Coordinating Minister of Economy Darmin Nasution, Minister of Finance Sri Mulyani and Minister of Communication and Informatics Rudiantara during meeting (10 Jan. 2018)

JAKARTA (TheInsiderStories) – Japanese-based Rating and Investment Information, Inc. (R & I) has raised the Sovereign Credit Rating (SCR) of the Republic of Indonesia from ‘BBB-‘ with Positive Outlook to ‘BBB’ with Outlook Stable on Wednesday (7/3).

In an official statement, R & I stated that the key factor supporting the increase of SCR is the progress of Indonesian economy, which continues to show excellent performance with low and stable inflation, well-maintained fiscal deficits, and low government debt ratio.
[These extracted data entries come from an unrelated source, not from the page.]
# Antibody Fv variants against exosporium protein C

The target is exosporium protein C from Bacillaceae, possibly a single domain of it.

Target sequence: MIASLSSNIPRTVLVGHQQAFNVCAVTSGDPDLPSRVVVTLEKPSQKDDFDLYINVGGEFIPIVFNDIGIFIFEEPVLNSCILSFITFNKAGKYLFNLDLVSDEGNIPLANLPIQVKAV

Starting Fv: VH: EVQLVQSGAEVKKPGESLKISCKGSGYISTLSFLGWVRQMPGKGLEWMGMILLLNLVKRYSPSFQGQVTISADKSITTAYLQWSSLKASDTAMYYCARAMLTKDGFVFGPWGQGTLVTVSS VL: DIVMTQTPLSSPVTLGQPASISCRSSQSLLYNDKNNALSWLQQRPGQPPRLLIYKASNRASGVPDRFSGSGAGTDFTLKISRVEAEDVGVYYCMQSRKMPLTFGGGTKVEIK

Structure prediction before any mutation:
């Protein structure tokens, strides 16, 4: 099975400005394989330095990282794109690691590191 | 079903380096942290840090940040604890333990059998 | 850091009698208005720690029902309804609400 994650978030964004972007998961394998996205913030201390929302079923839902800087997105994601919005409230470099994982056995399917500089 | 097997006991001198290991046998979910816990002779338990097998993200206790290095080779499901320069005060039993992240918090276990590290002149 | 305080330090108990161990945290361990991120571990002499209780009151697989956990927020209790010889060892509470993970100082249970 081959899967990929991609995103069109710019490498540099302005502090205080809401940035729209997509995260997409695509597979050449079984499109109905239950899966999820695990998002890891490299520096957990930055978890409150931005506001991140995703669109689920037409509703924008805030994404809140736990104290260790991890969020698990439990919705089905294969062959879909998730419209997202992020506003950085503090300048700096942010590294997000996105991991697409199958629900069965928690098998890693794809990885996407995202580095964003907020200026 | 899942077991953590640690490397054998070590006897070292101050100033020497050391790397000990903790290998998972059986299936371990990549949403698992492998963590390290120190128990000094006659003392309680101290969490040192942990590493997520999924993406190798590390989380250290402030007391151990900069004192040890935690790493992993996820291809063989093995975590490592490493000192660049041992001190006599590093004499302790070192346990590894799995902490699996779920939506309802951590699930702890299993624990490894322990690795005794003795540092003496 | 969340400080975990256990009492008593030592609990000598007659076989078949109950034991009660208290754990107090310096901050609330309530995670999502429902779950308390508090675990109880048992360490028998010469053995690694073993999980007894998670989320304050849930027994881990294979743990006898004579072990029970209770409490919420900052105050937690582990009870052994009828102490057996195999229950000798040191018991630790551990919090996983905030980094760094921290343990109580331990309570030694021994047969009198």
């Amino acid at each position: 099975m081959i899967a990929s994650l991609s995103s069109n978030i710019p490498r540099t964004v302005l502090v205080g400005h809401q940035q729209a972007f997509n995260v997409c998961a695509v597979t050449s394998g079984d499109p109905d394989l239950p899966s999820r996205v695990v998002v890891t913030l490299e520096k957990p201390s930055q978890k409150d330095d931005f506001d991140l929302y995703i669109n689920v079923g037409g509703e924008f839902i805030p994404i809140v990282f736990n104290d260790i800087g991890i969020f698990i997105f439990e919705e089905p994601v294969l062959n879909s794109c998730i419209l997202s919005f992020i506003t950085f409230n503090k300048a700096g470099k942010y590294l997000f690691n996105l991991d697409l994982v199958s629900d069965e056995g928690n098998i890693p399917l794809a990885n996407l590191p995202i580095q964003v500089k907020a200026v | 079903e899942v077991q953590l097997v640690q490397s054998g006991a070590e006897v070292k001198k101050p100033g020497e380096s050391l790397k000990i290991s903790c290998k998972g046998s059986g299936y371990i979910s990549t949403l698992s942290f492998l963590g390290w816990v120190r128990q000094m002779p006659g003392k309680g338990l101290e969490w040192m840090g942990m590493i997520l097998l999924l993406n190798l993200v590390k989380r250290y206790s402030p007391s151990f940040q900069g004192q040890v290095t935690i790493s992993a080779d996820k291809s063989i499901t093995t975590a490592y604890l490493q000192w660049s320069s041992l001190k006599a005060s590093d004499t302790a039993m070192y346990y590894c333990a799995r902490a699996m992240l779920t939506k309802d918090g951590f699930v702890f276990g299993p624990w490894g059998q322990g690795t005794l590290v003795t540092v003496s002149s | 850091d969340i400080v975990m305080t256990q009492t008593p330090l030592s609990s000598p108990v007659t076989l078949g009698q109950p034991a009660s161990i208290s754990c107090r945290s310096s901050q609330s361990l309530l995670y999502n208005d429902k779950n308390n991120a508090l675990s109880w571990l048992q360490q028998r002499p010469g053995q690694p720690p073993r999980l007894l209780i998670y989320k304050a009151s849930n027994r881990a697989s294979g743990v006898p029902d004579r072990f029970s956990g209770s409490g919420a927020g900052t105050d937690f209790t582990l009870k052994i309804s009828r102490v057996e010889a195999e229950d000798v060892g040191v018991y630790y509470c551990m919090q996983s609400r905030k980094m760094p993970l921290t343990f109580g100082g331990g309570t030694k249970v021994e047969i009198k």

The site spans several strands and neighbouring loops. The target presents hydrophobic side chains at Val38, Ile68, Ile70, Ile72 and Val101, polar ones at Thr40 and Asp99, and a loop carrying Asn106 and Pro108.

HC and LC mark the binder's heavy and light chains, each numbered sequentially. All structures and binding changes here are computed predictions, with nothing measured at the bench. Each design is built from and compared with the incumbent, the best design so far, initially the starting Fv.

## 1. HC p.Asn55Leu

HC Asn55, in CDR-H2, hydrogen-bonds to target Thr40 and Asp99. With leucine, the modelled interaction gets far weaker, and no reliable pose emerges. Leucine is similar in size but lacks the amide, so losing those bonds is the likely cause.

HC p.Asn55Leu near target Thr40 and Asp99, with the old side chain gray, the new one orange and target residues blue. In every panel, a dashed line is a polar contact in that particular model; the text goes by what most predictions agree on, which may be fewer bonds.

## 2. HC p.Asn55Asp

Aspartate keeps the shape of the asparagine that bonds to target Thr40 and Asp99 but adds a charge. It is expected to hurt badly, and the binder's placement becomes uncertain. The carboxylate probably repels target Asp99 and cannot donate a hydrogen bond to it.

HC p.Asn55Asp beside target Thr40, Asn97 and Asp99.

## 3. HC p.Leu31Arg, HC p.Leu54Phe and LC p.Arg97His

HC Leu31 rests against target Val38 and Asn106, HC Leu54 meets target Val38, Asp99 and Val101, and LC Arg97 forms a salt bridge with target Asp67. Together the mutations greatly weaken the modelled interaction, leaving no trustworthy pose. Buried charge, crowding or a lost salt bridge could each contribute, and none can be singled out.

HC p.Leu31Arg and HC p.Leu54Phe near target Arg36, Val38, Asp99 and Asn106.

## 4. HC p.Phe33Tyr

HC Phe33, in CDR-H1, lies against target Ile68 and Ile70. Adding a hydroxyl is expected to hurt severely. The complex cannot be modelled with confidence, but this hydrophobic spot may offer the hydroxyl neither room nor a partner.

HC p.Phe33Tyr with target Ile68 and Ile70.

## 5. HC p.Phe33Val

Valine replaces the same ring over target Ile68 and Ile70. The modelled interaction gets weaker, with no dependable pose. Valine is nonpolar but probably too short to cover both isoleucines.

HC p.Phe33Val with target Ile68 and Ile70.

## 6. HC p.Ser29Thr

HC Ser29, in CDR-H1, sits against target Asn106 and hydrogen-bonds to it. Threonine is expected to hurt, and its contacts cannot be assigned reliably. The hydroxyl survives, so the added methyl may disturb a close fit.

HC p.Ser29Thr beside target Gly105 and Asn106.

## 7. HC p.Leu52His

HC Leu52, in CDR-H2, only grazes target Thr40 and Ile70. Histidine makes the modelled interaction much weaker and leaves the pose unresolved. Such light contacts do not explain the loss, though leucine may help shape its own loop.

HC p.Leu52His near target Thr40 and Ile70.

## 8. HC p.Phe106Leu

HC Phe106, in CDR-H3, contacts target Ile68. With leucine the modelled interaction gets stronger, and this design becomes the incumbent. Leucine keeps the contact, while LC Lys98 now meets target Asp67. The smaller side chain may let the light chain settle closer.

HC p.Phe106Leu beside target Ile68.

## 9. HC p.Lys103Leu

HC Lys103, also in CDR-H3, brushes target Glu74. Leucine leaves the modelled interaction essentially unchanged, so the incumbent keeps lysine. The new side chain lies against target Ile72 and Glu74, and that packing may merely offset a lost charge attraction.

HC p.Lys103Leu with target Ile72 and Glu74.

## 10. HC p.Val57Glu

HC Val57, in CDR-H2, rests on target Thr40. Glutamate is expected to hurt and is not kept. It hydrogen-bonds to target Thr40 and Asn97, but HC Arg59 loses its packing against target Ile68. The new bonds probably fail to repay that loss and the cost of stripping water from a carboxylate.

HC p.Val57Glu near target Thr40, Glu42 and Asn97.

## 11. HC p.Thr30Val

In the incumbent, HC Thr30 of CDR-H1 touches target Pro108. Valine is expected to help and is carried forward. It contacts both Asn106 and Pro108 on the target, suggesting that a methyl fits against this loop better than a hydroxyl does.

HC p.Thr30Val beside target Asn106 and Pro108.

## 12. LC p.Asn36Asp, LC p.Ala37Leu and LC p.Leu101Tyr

Indonesia’s economic resilience is also claimed to be better in facing external turbulence, reflected in the current low current account deficit and large foreign exchange reserves.

In addition, infrastructure development shows progress and the investment climate is improving. R & I also noted that the Government’s efforts in increasing tax revenues, among others, through the strengthening of tax database, which is considered quite good.

Furthermore, R & I believes that policies focusing on macroeconomic stability and a series of structural reform initiatives will continue in the midst of various political agendas, namely regional elections 2018 and legislative and presidential elections in 2019.

R & I considers that the trend of economic growth is expected to continue, inflation will be in the range of 3-4 per cent supported by prudent monetary policy, financial system stability will be maintained, the current account deficit will widen slightly in the range of 2 per cent, and the fiscal deficit will be below a 3 per cent limit to GDP.

The Governor of Bank Indonesia, Agus D.W. Martowardojo, stated this rating upgrade reaffirms international acknowledgment on Indonesia’s increasingly strong economic fundamental.

The recognition is supported by the effectiveness of Government policies and authorities in maintaining macroeconomic stability and financial system, as well as the Government’s commitment to implementing structural reforms.

These positive moments need to be maintained together to ensure the stability of the economy so as to support the achievement of Indonesia’s stronger, sustainable, and inclusive economic growth.

He assures the bank will continue to optimize the policy mix including taking measures to stabilize the exchange rate to match its fundamental value and efforts to deepen financial markets to maintain economic stability.